On the April 18 episode of Full Frontal, Bee took North Carolina state Rep. Jeremy Durham to task for his architecture of the notorious anti-trans bathroom bill HB2. Of particular note: Durham previously was accused by several women of sexual harassment.
"Tennessee's self-appointed ladies room bouncer has been deemed such a risk to women that he needs a whole separate building to protect female colleagues from him," Bee said in her deliciously vicious segment. "But he's still a champion of protecting children from sexual predators, right?"
She affected change on a case of untested rape kits.
While Bee's show serves as entertainment, it's also proven to actually make change in the world. A March clip about untested rape kits in Georgia shed a light on a severe backlog of testing in the state. Thanks to the attention created by Full Frontal, a bill to fix the problem got through.

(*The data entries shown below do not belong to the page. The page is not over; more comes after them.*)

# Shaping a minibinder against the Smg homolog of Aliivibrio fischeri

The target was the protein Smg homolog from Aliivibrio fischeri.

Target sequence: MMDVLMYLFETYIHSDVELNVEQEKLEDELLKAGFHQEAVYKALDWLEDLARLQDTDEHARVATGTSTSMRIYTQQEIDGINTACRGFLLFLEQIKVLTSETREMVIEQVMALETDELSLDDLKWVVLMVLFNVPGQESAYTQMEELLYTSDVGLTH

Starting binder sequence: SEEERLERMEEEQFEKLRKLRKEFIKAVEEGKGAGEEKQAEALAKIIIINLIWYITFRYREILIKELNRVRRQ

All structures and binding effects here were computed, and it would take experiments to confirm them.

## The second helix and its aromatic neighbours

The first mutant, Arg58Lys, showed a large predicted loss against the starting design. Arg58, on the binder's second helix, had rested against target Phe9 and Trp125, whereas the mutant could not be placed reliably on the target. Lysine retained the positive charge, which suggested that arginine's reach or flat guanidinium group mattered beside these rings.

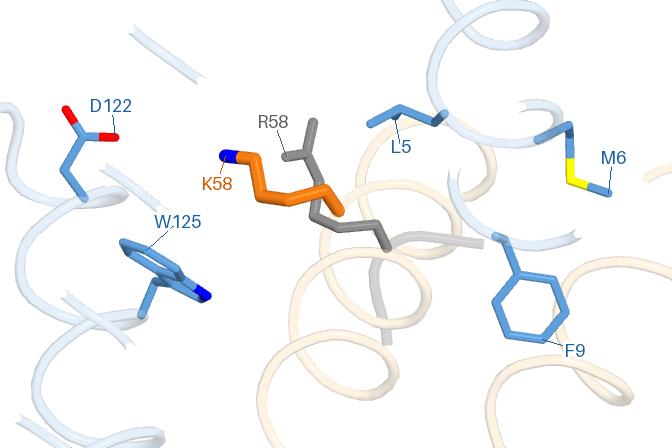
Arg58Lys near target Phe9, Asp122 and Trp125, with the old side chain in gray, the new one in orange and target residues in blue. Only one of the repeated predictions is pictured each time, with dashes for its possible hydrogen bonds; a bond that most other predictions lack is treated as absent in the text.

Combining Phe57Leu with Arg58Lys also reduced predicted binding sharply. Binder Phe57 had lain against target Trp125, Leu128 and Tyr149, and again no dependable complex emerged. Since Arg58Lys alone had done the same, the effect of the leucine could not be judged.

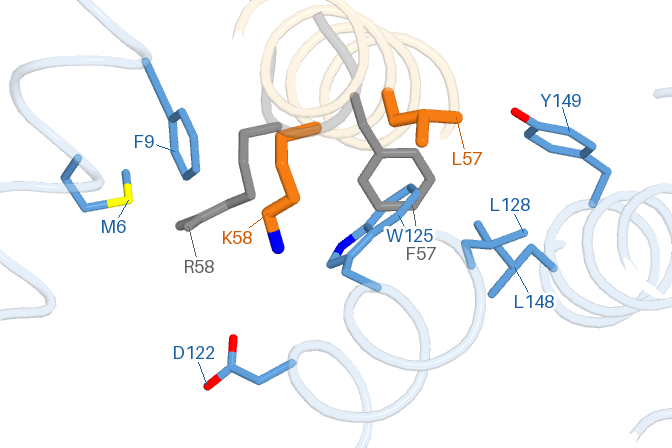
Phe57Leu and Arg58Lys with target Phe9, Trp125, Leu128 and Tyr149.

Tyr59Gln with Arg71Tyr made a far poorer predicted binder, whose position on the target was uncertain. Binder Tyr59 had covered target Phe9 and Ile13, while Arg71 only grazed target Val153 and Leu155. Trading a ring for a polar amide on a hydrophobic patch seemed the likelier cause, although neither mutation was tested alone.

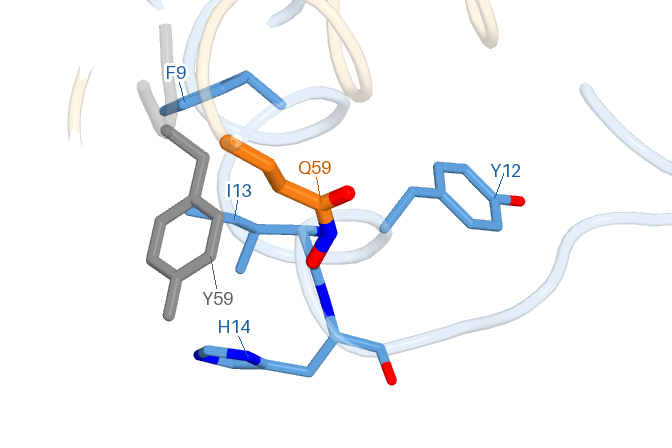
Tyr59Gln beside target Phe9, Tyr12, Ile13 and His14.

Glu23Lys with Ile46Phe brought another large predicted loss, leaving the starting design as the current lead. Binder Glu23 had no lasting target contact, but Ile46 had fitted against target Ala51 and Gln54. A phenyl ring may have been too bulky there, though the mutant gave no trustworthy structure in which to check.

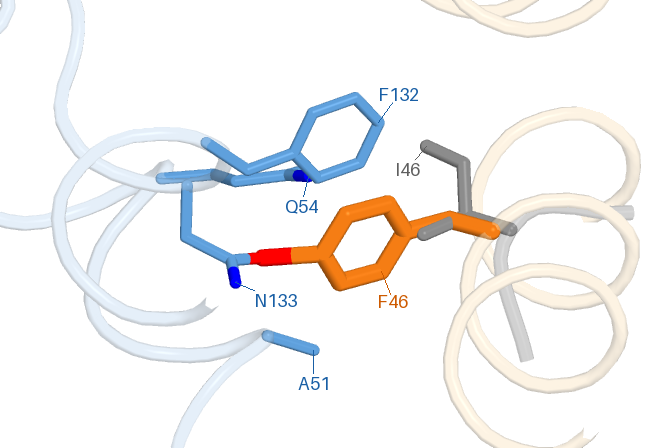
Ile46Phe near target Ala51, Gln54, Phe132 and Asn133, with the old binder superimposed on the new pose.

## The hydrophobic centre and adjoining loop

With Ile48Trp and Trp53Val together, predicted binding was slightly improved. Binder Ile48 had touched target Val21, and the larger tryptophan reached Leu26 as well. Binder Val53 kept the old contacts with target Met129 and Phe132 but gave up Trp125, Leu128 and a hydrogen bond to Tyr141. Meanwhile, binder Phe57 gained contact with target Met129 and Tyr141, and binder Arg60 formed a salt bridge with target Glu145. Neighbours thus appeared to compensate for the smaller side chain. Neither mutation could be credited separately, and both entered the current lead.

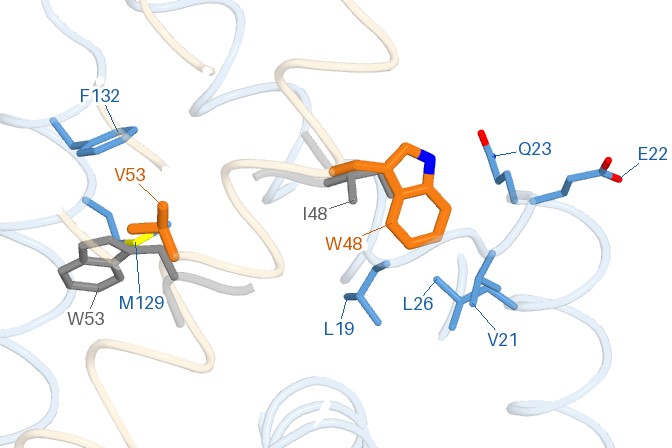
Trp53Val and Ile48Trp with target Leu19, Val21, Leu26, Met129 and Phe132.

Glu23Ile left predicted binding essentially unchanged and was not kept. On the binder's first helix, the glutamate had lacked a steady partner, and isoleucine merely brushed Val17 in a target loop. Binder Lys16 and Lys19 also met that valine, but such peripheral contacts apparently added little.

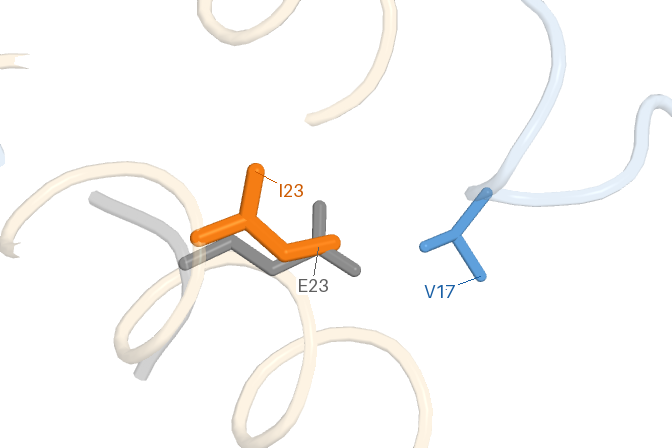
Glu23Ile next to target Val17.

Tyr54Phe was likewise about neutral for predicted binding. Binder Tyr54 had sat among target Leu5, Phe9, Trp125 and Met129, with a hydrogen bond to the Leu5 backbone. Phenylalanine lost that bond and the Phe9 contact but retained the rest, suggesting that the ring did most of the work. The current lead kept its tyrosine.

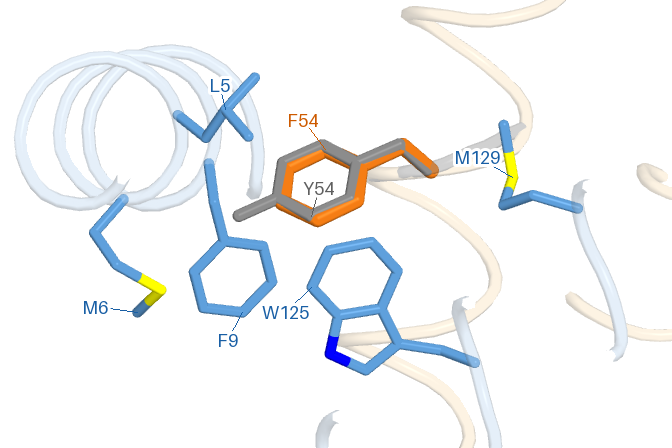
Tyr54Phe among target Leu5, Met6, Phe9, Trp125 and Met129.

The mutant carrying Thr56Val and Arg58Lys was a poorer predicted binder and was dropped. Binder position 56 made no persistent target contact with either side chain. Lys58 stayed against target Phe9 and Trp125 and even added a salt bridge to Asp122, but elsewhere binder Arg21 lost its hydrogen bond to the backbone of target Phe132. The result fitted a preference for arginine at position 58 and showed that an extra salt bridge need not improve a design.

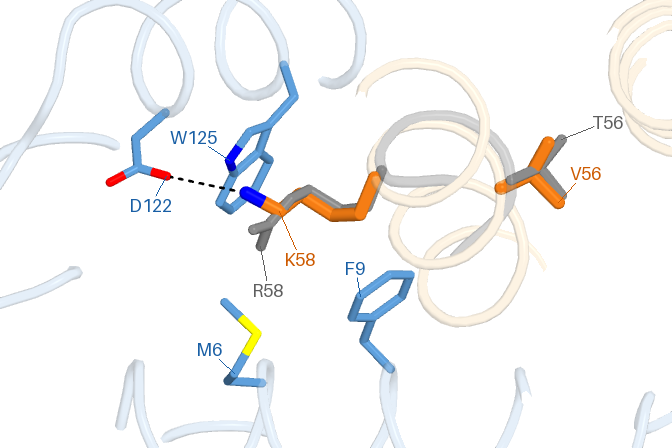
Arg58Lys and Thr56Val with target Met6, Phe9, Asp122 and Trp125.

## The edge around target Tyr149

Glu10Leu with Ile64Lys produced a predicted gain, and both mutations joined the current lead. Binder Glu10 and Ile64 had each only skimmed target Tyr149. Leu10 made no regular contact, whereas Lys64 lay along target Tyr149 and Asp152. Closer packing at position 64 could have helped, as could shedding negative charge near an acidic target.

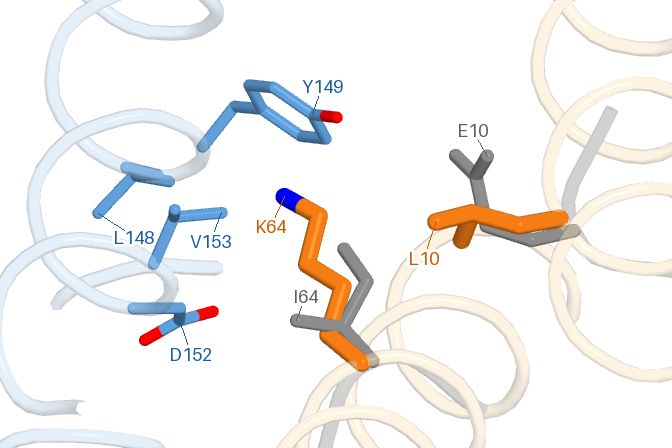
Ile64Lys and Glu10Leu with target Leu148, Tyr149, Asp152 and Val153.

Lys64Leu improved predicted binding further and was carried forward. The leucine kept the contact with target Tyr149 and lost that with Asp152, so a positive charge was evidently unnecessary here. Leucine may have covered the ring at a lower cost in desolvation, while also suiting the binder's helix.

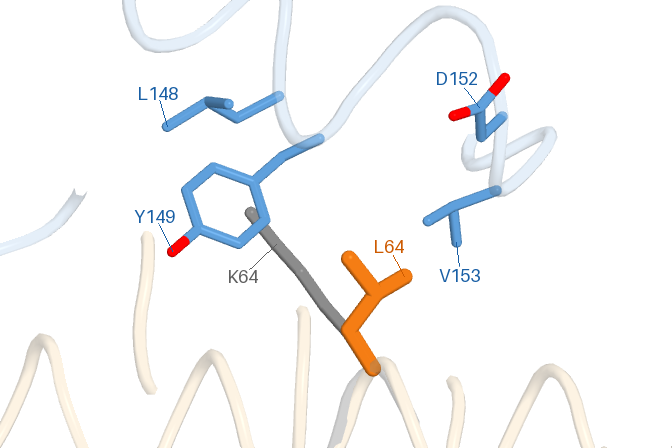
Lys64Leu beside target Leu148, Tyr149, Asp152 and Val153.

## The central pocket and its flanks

"At the 11th hour, after our piece ran, it got a lot of attention and they managed to get it passed by attaching it to another bill ... in a way that it wouldn't go through committee, so [it] would just get an up or down vote without going up in this committee," she said at her Tribeca event. "The supporters were tweeting at us and letting us know," she added.
Going viral with a takedown is one thing. Changing things for the better is another, and that sets Full Frontal apart.
She deals with with even the most stubborn of audiences.
"I'm not here to bash Bernie," Bee said at the top of a segment in which she talked to incredibly positive Bernie Sanders supporters about their candidate's flagging presidential hopes. "I'm just here to understand your optimism, stick my fingers in, roll it around in my hands and restore myself to the person I used to be."
Indeed, whether she's explaining why they're wrong about superdelegates or trying to understand their belief in a losing candidate, Bee has remained patient with Sanders fans. She's managed to challenge Sanders' credibility as a candidate without falling into a trap in which she could be called biased. She's mastered how to, with great humor, tell unconventional or unpopular stories in a smart way.
Most impressive of all, Samantha Bee walked away from a conversation with stubborn Sanders supporters, fighting against logic and mathematics, inspired by them. As she put it, "I respect these people's unshakable willingness to dream big." If that doesn't convince you she's late night's superior host, nothing will.